29/11/2013

Agulha no ribeiro


Bufonia macropetala Willk.


O naturalista francês George Louis Leclerc, conde de Buffon (1707-1788), é o homenageado na designação desta planta, ainda que se tenha perdido um f no processo. Como era frequente naquele tempo, Buffon foi um cientista versátil em vários domínios, não obstante ter errado na sua apreciação da natureza. Entre as suas contribuições mais famosas contam-se livros de História Natural, a participação em inúmeros debates sobre a teoria da evolução — sobre a qual propôs ideias muito válidas enquanto escorregava em deduções irreflectidas —, e a transformação do Jardim do Rei, em Paris, num importante centro de pesquisa em Botânica. Da sua breve passagem pela Matemática conhece-se a experiência com a «agulha de Buffon»: se lançarmos a agulha num papel pautado com linhas paralelas a igual distância entre si (e igual ao dobro do comprimento da agulha), a probabilidade de ela pousar no papel cruzando uma das linhas é 1/\pi, o inverso de um número que, justificadamente, muitos têm em grande apreço.

Buffon, numa abordagem marcada pelo preconceito, acreditava que a falta de sol (ou talvez o seu excesso) e uma dieta inapropriada eram, entre outros factores ambientais, as causas para a diferenciação racial. Além disso, entendia que a humanidade só poderia ter surgido (directamente de Adão) num local acolhedor e soalheiro (mas não em África, claro). Curiosamente, a Bufonia que o recorda parece apreciar afloramentos rochosos em locais onde a temperatura é amena ou mesmo elevada, e por isso ainda exibe flores em Dezembro. É nativa do centro e sul da Península Ibérica e de Marrocos; as plantas das fotos estão na Beira Baixa, nas arribas da ribeira da Isna (em cujos meandros vimos em tempos a Gratiola linifolia) e no solo pedregoso do leito de cheia do rio Ocreza, localizações a cerca de 180 metros de altitude.

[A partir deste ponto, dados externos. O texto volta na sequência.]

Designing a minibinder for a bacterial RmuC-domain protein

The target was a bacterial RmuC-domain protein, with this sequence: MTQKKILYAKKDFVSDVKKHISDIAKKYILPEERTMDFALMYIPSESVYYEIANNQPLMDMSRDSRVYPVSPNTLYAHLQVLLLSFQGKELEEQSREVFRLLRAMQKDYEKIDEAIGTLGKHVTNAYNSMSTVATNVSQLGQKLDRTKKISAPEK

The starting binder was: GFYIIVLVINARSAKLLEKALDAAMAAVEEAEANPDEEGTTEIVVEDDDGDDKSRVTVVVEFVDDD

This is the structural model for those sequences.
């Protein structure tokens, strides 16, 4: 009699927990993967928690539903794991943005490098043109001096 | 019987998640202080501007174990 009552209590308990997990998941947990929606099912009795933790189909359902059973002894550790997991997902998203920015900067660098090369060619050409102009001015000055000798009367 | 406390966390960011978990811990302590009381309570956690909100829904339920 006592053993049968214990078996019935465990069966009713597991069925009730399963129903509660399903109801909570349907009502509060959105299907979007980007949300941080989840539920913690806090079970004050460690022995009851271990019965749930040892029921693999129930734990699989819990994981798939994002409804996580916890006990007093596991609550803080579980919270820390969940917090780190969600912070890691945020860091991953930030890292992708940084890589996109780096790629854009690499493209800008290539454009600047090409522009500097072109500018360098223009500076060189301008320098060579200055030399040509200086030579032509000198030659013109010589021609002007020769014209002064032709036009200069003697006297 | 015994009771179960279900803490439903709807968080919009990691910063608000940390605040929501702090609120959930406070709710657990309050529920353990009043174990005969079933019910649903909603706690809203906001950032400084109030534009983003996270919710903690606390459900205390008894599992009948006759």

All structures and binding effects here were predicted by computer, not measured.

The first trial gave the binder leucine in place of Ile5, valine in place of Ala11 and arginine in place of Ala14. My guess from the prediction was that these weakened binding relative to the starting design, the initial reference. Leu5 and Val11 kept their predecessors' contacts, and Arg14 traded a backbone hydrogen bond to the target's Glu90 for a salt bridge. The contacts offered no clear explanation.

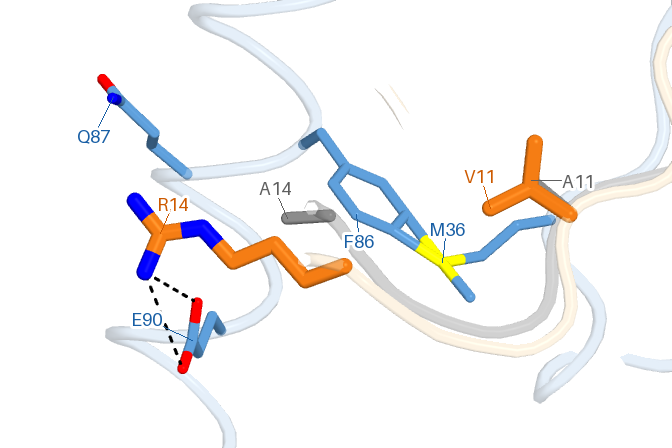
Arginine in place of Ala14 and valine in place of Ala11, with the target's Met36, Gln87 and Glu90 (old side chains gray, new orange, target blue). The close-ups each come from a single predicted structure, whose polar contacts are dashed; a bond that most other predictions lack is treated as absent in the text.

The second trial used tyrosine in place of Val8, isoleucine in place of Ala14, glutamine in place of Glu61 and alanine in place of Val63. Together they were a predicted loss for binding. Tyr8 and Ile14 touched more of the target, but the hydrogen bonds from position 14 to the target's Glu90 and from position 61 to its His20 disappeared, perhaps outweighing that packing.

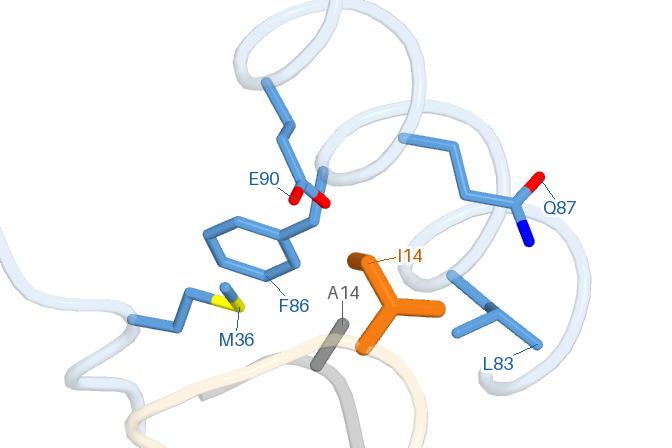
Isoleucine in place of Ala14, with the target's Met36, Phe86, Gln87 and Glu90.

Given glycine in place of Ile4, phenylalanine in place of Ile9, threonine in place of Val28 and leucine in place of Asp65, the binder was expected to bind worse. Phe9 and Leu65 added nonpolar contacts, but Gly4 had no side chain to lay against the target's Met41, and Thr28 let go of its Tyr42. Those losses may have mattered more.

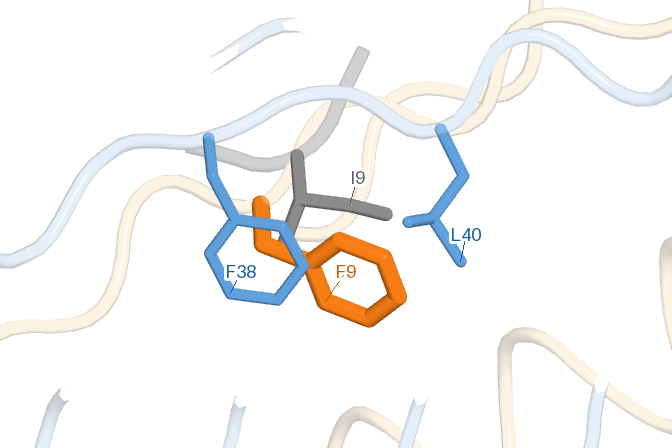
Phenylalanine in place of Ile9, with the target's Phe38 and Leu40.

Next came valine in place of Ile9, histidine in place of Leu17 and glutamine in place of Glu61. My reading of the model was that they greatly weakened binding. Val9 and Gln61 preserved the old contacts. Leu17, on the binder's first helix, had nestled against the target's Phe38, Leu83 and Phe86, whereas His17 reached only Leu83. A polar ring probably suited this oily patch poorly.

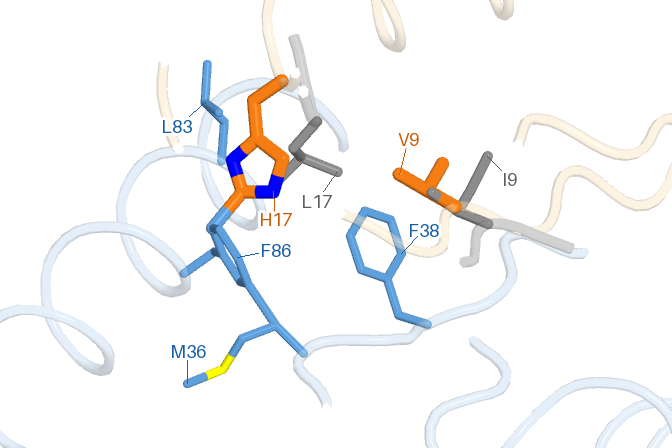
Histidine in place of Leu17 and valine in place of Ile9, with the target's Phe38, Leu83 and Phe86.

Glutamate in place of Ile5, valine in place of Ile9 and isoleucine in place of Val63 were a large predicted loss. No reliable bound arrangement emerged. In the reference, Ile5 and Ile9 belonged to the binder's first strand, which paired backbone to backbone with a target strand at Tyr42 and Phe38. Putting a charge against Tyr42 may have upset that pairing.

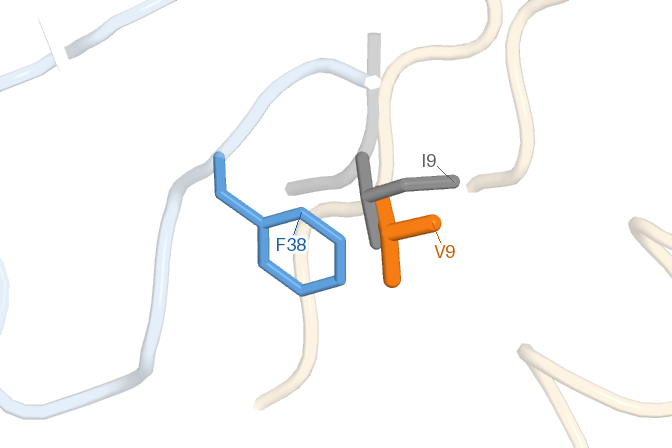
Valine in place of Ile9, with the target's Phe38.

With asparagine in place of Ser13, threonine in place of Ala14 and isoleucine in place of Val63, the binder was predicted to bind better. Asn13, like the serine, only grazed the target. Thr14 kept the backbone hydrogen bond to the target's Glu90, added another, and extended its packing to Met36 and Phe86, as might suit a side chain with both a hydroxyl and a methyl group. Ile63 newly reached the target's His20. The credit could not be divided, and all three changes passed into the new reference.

Na Península Ibérica ocorrem mais três espécies de Bufonia, todas endemismos europeus ou da região mediterrânica. A B. macropetala é uma herbácea ramificada, lenhosa na base, de 10 a 30 cm de estatura, com as hastes de flores erectas e folhas ciliadas que parecem grãos de arroz-agulha. Talvez por a floração ser tão tardia, quando os possíveis polinizadores já estão a hibernar, emigraram ou cumpriram o seu ciclo de vida, as flores tendem a recorrer à auto-fertilização. A Nova Flora de Portugal, de Amaral Franco e Rocha Afonso, indica que a espécie ocorre na bacia do rio Tua, no centro montanhoso do país e no centro este. Nunca a vimos nas pedras do Tua e, com a barragem, é mais uma planta que desaparecerá da região.


Sertã: ponte do Charco sobre a ribeira da Isna
Na Isna, que apesar do seu percurso de 45 quilómetros não tem estatuto de rio, havia ainda outra surpresa: esta ponte torta, parecendo descansar o cotovelo numa das margens, que com a sua envolvente quase irreal faz lembrar um cenário de banda desenhada.

3 comentários :

bea disse...

Maria

Para além das flores e do texto, destaco a beleza das fotos; a da ponte lembra-me cinzentos medievais a guardarem incógnitos mistérios da água.

Parabéns

Maria Carvalho disse...

As fotografias são do Paulo. A da ponte ficou realmente fantástica.

bea disse...

Não interessa:) Este blogue porta rara beleza e bom gosto.